Task goal: I need every line that includes the word "also" copied from the material.

Study material:
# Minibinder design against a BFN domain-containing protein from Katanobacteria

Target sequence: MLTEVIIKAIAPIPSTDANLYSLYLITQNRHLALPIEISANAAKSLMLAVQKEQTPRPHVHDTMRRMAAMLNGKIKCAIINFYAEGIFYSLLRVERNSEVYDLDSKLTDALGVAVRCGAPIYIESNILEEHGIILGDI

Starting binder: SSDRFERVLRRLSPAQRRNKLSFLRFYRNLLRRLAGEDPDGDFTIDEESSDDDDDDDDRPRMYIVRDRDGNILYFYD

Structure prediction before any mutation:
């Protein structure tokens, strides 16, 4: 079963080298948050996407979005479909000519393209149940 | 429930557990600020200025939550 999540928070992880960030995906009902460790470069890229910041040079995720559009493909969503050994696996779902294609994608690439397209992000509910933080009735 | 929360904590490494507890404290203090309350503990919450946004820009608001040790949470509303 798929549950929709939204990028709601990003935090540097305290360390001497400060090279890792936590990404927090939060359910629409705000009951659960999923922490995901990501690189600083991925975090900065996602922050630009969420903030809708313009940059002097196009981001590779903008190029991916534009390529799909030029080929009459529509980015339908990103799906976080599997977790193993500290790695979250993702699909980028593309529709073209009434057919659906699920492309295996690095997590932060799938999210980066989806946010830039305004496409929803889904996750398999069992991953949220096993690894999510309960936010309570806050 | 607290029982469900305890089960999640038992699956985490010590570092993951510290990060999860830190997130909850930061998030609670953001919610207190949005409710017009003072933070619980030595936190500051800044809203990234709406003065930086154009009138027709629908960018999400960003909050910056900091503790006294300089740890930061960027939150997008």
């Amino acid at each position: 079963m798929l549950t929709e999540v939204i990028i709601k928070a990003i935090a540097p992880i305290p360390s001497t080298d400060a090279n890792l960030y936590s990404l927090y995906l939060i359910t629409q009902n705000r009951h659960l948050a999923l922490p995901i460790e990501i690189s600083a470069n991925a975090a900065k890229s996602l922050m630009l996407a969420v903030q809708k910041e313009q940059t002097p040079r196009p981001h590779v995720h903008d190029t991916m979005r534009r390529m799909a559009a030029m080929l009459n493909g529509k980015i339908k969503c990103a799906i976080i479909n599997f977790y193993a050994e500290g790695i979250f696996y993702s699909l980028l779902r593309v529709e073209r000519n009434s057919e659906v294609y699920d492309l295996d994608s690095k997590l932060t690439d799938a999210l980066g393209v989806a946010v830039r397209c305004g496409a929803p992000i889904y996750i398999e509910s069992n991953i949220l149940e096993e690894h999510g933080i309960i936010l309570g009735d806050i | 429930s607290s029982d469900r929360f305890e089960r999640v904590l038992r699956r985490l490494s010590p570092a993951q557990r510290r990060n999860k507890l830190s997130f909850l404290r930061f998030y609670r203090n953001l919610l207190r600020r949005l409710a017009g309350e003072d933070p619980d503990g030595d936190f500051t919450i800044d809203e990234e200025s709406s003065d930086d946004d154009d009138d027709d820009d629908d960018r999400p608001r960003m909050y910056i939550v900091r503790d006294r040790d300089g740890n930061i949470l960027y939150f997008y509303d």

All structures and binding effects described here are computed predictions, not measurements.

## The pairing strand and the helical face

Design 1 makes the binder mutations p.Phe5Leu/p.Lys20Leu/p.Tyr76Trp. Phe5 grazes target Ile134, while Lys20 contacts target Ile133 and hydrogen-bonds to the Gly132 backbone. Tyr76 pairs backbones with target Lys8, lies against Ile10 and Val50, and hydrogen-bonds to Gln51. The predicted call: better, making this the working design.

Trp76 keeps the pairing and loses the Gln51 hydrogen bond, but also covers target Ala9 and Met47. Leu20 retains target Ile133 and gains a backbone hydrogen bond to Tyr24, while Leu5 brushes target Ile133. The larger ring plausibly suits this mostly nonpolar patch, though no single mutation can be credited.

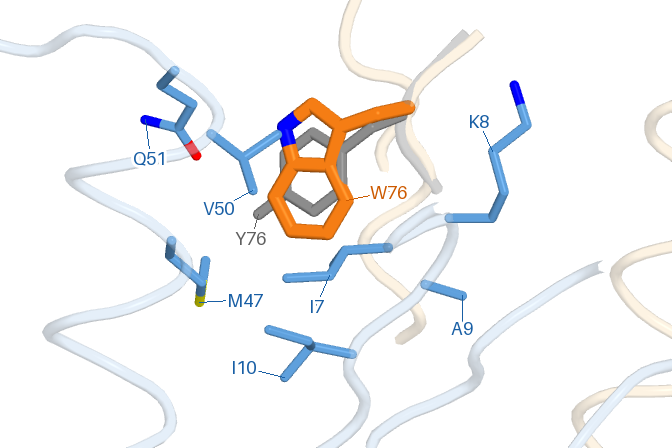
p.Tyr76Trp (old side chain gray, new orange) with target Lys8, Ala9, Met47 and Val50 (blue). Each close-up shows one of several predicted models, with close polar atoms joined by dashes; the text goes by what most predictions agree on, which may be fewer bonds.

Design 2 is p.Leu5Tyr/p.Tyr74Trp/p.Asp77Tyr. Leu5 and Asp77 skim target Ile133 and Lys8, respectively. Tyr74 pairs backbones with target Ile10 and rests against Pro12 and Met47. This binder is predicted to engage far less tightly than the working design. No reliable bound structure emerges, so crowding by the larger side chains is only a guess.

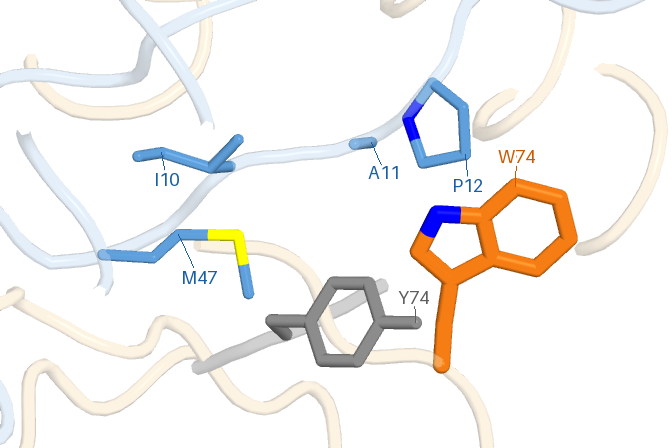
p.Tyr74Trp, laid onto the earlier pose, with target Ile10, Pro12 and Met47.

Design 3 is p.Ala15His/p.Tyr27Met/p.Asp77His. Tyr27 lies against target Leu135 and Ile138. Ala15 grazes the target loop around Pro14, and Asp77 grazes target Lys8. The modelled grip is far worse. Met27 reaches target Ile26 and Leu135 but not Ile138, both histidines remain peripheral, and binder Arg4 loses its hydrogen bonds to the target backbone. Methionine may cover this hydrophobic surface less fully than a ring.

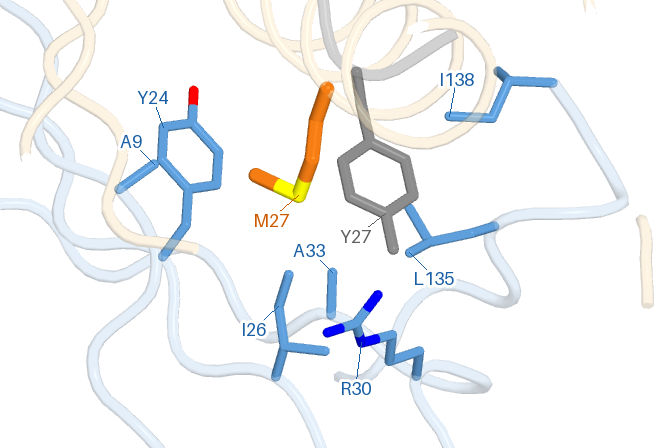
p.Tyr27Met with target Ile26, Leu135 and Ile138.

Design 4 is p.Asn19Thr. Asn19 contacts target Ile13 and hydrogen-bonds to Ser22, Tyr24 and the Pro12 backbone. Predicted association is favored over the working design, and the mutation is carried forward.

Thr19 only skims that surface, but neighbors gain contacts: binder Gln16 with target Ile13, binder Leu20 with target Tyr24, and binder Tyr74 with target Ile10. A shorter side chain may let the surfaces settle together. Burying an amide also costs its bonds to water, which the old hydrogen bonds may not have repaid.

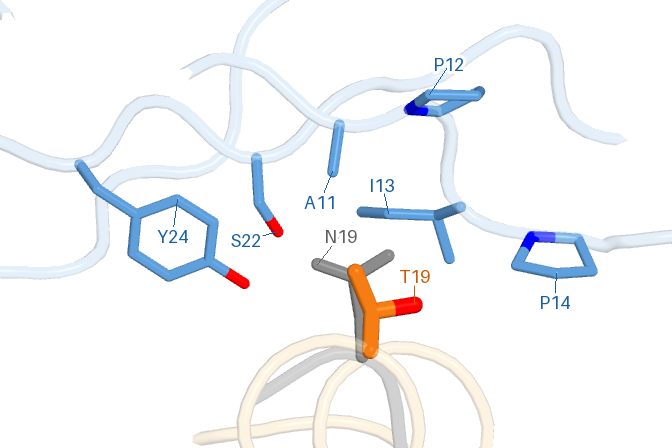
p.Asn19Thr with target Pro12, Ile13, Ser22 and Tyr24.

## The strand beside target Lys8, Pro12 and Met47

Solution to the exercise:
Trp76 keeps the pairing and loses the Gln51 hydrogen bond, but also covers target Ala9 and Met47. Leu20 retains target Ile133 and gains a backbone hydrogen bond to Tyr24, while Leu5 brushes target Ile133. The larger ring plausibly suits this mostly nonpolar patch, though no single mutation can be credited.
Thr19 only skims that surface, but neighbors gain contacts: binder Gln16 with target Ile13, binder Leu20 with target Tyr24, and binder Tyr74 with target Ile10. A shorter side chain may let the surfaces settle together. Burying an amide also costs its bonds to water, which the old hydrogen bonds may not have repaid.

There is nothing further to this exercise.